TASK TO CARRY OUT » The answer must consist of every line from the entries below that contains the word "flavodoxin".

- Opening Delimiter -

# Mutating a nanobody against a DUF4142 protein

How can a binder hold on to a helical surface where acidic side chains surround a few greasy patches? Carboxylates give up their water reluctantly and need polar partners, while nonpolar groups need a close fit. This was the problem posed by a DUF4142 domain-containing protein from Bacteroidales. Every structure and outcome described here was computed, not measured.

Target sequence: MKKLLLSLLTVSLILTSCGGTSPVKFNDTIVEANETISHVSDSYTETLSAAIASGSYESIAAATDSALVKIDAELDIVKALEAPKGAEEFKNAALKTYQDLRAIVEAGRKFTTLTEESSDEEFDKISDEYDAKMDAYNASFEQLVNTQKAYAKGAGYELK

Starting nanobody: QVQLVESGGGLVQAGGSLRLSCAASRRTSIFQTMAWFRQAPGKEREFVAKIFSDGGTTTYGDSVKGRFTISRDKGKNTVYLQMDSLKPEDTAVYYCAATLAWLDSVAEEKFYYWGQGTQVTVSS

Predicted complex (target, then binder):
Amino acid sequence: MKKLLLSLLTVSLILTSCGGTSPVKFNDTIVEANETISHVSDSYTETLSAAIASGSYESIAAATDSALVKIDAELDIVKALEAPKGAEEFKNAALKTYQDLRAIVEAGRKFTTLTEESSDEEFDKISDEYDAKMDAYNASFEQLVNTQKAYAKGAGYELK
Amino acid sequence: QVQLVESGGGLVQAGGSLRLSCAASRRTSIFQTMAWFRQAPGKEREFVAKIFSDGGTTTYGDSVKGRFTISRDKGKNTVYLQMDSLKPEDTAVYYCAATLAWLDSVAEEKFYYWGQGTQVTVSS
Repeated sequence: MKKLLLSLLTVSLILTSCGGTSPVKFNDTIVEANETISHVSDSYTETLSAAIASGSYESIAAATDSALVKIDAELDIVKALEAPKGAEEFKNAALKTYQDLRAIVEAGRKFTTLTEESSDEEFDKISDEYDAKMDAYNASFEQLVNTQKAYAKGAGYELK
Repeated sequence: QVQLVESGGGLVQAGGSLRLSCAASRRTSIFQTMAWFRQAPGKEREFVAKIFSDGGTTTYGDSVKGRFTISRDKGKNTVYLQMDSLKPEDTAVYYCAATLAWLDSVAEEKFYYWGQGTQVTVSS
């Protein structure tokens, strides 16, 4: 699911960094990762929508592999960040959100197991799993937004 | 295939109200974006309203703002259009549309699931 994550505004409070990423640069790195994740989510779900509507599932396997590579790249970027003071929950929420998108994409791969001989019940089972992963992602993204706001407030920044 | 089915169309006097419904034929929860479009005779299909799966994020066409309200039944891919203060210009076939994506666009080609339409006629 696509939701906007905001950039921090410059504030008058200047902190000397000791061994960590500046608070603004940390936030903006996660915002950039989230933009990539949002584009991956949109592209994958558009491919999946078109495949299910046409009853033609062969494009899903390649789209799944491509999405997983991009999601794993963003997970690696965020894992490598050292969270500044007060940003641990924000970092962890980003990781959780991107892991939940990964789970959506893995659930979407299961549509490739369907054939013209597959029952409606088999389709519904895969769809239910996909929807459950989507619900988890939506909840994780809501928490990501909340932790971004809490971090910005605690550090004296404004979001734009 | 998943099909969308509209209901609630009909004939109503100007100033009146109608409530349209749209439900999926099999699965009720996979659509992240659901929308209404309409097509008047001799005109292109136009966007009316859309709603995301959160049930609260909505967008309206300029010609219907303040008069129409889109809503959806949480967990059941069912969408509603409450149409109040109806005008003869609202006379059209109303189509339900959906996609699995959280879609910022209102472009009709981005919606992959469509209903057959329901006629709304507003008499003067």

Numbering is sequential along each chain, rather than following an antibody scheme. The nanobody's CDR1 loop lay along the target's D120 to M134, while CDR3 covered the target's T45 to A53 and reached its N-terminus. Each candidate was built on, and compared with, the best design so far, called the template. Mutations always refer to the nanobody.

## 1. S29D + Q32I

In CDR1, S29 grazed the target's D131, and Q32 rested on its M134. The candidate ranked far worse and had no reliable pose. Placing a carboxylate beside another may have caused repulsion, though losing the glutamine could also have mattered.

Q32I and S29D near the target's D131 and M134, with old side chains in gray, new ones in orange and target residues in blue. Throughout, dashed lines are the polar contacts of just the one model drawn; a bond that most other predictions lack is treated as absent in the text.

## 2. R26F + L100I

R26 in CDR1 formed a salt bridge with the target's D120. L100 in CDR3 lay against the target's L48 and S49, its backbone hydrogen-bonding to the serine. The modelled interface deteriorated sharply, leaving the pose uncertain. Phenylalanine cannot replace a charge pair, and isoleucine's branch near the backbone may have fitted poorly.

- Closing Delimiter -
- Opening Delimiter -

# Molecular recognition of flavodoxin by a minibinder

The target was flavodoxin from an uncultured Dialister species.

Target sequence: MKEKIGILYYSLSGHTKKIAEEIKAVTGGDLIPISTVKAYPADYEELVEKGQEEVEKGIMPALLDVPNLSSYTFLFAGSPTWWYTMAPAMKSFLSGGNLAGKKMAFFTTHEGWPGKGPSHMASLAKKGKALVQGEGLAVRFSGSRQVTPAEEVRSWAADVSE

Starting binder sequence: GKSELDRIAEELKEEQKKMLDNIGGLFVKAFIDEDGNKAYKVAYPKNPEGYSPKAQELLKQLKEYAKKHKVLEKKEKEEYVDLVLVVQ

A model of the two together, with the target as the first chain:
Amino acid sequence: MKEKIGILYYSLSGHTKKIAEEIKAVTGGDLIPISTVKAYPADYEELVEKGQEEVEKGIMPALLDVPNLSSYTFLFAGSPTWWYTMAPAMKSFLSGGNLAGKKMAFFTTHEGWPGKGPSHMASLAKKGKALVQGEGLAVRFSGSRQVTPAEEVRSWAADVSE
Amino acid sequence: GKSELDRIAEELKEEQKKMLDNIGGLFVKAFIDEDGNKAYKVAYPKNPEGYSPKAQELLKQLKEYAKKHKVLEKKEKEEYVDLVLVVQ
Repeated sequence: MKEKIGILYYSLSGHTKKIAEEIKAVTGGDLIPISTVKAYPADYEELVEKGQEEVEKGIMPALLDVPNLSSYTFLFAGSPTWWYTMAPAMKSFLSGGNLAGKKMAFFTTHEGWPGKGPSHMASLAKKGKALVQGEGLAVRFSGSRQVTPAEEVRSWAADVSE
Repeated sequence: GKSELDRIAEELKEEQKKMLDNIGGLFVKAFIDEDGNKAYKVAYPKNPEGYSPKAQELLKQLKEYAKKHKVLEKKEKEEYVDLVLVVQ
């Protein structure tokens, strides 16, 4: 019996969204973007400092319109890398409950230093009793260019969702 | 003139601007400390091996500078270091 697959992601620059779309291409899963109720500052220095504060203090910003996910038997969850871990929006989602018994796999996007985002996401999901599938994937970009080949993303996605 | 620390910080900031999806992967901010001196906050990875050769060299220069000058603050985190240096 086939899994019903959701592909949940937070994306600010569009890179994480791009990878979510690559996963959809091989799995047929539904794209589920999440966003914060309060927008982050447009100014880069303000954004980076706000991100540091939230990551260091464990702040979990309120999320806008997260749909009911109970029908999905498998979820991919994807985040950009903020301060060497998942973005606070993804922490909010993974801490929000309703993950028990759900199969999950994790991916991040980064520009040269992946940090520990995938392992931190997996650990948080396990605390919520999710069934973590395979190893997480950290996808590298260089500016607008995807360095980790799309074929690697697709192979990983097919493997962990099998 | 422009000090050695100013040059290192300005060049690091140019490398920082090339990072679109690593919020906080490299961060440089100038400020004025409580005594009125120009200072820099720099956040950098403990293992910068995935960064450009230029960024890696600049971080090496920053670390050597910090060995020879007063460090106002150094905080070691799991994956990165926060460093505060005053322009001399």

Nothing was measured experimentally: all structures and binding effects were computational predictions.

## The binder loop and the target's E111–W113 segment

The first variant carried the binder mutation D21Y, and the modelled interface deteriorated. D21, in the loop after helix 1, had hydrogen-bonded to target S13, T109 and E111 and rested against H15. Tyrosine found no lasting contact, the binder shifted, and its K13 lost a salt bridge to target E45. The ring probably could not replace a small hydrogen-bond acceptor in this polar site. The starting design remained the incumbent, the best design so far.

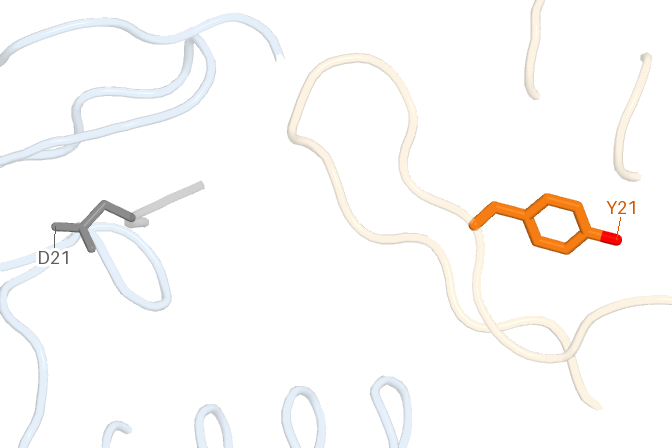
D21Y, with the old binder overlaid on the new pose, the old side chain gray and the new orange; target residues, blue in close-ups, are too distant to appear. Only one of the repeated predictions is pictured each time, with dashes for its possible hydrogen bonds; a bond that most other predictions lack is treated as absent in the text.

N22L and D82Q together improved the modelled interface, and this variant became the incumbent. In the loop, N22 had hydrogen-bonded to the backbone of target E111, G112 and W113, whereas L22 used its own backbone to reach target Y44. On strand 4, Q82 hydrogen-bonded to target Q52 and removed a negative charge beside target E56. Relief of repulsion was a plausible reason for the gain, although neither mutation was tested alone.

- Closing Delimiter -

RESULT OF THE EXERCISE »
# Molecular recognition of flavodoxin by a minibinder
The target was flavodoxin from an uncultured Dialister species.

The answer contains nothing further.